O método de evolução dirigida é um exemplo de engenharia de proteínas concebida e desenvolvida por Frances Arnold no final dos anos 80, e que leva os princípios da evolução tal como foram descritos por Darwin (autor da obra-prima Sobre a Origem das Espécies por Meio da Selecção Natural) para dentro de um tubo de ensaio. A evolução de novas proteínas utilizando esta técnica assenta em dois princípios básicos: a construção de diversidade, gerando muitas variantes da mesma enzima, e a selecção para o mais adequado. A selecção é feita segundo aquilo que procuramos, seja maior eficiência para degradar um substrato, gerar um produto ou promover estabilidade à presença de inibidores. No fundo, procuramos a enzima melhor adaptada a uma reacção desejada. Uma frase que usamos é “you get what you screen for”, ou seja, seleccionamos a enzima com a característica mais adequada para o que queremos em cada momento, de acordo com o método de rastreio que implementamos.
Em vez de estarmos a desenhar ou a conceber racionalmente uma enzima que achamos que seria perfeita, correndo o grande risco de não o ser, com a evolução dirigida promovemos a produção de milhares de variantes de enzimas, por exemplo através de mutações aleatórias dos seus genes. Vamos depois seleccionar aquelas que tenham as características que interessam e repetimos o processo as vezes necessárias até optimizarmos a enzima nas propriedades que precisamos. Os resultados têm sido entusiasmantes e com aplicações desde novas terapias para cancro até ao combate às alterações climáticas.
No meu laboratório usamos a evolução dirigida para optimizar enzimas que viabilizem economicamente o aproveitamento de biomassa vegetal, restos de plantas ou árvores, que de outra forma seriam tratados como resíduos desperdiçados e transformamo-los em biocombustíveis, bioenergia, materiais, bioplásticos, resinas ou outros polímeros. Conseguimos há pouco tempo seleccionar uma enzima que é 100 vezes mais eficiente do que qualquer outro método químico ou biológico conhecido na desconstrução da molécula grande de lenhina nos seus componentes básicos e na sua valorização, ou seja, na produção de outras moléculas com interesse comercial.

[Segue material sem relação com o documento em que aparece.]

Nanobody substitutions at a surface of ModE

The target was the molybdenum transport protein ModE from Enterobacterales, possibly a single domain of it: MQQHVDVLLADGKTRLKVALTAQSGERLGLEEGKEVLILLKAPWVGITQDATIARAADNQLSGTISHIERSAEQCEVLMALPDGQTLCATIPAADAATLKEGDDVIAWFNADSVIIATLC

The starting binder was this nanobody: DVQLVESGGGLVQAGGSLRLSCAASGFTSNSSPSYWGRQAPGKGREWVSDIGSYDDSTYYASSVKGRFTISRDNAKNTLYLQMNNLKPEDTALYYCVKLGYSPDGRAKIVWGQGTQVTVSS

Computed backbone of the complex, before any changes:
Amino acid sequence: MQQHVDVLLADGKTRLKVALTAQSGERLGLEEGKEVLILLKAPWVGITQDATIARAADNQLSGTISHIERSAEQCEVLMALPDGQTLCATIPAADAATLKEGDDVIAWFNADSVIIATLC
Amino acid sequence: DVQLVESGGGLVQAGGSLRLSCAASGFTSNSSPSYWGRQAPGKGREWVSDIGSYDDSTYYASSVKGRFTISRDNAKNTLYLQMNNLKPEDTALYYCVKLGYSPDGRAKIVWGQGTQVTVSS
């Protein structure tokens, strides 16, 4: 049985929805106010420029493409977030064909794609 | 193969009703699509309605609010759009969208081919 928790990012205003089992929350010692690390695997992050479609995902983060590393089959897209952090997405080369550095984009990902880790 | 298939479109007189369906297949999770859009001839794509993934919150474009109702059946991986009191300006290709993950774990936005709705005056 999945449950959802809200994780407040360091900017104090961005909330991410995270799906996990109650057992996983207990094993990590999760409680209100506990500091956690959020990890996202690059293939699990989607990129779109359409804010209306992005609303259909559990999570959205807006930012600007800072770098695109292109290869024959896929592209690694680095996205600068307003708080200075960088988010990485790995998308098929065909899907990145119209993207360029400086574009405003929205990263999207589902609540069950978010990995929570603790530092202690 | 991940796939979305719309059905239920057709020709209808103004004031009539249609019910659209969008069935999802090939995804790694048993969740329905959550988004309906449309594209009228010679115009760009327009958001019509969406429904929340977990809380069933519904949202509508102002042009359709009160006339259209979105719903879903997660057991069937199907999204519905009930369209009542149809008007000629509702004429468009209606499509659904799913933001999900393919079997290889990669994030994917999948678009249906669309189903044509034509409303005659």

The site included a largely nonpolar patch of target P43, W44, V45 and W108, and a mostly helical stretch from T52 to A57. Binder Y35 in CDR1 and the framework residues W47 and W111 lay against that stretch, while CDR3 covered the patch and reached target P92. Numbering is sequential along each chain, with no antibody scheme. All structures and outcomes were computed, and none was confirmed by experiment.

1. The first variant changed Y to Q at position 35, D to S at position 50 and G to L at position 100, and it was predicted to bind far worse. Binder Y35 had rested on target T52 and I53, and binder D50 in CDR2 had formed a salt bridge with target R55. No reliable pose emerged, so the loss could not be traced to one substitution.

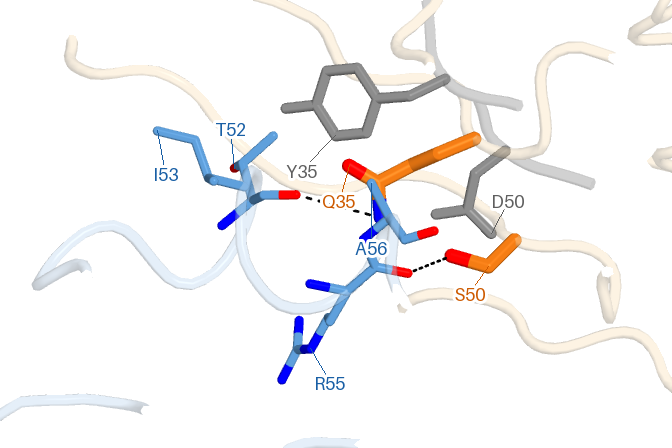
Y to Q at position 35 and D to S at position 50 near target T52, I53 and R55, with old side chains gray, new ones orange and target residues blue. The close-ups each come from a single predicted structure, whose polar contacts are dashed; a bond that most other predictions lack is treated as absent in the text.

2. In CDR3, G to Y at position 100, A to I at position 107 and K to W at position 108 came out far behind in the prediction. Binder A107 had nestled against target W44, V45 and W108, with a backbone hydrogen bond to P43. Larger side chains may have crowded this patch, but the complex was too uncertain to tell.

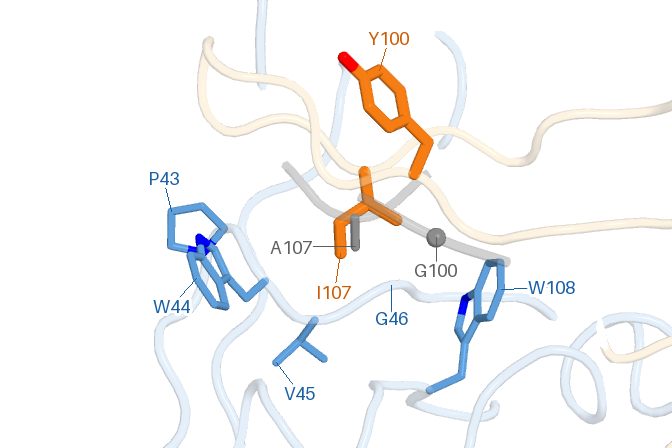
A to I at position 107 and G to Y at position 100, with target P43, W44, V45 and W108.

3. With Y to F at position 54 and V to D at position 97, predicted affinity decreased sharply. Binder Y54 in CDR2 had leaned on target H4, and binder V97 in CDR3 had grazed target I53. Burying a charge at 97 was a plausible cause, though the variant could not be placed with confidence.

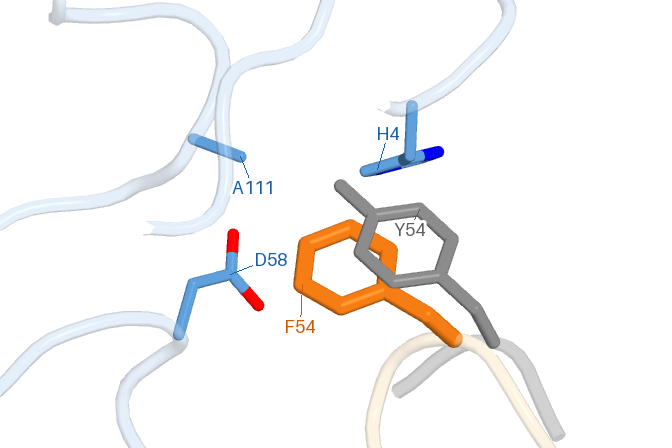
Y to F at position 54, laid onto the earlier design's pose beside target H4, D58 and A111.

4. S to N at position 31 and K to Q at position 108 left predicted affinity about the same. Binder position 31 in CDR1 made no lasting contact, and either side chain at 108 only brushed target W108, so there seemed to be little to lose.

Para além disso, temos neste momento três outras enzimas em processos de evolução dirigida e estamos muito entusiasmados com os resultados preliminares. O desenvolvimento destas ferramentas biotecnológicas é essencial para a implementação de processos ambientalmente sustentados, substituição de matérias-primas fósseis por renováveis, redução da quantidade de resíduos descartáveis e assim estabelecer uma sociedade baseada em conhecimento, sustentável, suportando uma economia circular necessária com urgência para o século XXI.